The displacement and detournement of the different uses of everyday objects is central to the art practice of David Posth-Kohler. In his work, objects are moved around and shifted until they create a poetic space of their own, filled in with equally personal and fable-like narratives. These narratives usually revolve around the relation between our immediate urban environment and the natural world. In much of his work, the organisation and rapport between these worlds- the urban with its heavy movement of capital and products and the natural, simultaneously alien and sublime- is in permanent tension and constitutes one of the most important themes in his practice.
A good example of this is "cérémiques en sac à dos", were the artist produce a series of portable ceramic sculptures in the form of common rugsacks that he later used to climb the mountain of Annapurnas in Nepal. The bags are then presented as the product of a sculptural process that began with an ordinary object but is now infused with the experience of an adventure-performance held in the realm of the ‘outside’ world.

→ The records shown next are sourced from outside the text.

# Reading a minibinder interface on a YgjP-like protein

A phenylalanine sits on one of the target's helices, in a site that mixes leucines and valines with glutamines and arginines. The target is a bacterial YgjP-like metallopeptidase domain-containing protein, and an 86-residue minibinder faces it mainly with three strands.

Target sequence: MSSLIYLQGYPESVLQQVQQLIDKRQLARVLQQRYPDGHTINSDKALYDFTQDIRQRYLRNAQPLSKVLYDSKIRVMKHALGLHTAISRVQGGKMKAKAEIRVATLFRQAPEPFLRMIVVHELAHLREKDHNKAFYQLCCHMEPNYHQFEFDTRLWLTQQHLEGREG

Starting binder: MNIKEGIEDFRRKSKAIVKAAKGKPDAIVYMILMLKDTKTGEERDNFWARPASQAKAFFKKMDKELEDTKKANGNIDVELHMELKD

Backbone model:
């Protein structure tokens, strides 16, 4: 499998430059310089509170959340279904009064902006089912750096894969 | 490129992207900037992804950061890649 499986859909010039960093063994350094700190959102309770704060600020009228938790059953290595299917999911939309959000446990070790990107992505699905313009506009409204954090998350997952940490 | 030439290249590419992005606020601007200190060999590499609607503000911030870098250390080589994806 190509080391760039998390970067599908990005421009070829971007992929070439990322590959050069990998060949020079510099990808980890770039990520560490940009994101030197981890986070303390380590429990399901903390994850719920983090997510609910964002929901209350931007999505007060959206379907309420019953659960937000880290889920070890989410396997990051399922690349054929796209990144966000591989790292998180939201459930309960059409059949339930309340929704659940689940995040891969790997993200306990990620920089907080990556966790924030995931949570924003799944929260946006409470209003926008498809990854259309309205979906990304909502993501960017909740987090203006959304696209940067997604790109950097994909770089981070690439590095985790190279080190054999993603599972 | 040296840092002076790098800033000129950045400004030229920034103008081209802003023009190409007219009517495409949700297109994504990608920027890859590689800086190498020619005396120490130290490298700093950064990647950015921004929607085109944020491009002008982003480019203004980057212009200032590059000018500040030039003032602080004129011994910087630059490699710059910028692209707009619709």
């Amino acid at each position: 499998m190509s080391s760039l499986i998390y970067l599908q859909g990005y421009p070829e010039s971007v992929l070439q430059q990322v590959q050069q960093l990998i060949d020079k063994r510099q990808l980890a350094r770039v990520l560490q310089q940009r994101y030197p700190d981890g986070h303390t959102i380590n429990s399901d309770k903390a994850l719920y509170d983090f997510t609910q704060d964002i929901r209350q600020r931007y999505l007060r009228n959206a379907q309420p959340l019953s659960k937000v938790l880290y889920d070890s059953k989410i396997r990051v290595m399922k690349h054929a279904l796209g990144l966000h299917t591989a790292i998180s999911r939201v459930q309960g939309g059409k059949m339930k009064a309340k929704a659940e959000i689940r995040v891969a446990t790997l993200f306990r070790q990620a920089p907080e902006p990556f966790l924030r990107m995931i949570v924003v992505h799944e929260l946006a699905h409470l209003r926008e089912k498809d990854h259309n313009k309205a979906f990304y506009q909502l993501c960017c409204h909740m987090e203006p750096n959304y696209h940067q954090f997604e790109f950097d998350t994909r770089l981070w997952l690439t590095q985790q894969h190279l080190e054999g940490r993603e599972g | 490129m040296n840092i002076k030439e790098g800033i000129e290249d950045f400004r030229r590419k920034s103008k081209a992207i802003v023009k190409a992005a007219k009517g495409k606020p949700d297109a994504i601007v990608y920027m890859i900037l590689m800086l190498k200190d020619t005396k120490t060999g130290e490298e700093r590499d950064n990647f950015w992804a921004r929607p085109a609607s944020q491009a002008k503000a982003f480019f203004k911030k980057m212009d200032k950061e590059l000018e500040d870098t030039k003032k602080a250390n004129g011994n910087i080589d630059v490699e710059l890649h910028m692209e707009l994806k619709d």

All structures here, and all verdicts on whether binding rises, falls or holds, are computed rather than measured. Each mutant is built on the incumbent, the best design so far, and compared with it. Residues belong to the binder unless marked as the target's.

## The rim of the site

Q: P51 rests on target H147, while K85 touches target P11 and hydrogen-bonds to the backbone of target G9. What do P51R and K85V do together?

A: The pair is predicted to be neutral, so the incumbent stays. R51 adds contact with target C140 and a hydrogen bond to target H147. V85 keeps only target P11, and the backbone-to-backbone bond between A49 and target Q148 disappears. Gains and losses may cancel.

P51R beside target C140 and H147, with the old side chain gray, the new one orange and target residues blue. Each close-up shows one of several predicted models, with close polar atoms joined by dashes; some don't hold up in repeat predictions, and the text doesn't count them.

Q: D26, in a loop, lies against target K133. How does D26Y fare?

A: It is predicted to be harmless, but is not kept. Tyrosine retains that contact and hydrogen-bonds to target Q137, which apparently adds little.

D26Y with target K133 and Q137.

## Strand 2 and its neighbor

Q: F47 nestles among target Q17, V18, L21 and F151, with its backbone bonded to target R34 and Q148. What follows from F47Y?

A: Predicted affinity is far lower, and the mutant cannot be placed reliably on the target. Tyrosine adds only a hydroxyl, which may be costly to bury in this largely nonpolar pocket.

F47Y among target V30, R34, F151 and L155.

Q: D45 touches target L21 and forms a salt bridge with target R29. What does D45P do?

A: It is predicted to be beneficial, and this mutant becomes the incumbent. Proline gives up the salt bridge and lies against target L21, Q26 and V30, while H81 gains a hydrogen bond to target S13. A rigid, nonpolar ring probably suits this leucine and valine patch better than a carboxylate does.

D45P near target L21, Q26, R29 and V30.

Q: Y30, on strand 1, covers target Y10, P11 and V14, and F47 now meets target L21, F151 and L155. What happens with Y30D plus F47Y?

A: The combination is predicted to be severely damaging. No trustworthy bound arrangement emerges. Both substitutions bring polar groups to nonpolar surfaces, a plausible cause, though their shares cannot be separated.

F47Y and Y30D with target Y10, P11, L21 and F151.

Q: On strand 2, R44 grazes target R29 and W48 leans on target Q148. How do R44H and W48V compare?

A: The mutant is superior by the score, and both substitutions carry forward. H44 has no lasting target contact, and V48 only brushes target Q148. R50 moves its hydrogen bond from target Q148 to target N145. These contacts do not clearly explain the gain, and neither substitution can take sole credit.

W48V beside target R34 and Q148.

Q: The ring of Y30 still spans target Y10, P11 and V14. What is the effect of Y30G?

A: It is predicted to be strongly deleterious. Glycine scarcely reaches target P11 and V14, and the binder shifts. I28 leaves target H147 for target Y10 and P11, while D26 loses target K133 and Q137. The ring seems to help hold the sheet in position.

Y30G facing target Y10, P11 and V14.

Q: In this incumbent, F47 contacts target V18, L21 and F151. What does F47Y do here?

It is also in this context that we can inscribe "Haboob" (2013-2016) or sandstorm in arabic. The sculpture consist of a long vitrine filled with sand. Inside the vitrine there are three helices that are activated randomly, creating an unexpected whirlwind of sand moving in all directions inside a contained space. Hypnotic and frenetic in equal measure, Haboob is an artificial natural disorder meant to represent an instant of ‘out-doors’ chaos or flux inside a vitrine, which is a museographical dispositive commonly use to display objects associated with the world of humanities (ethnography, art, archaeology, etc).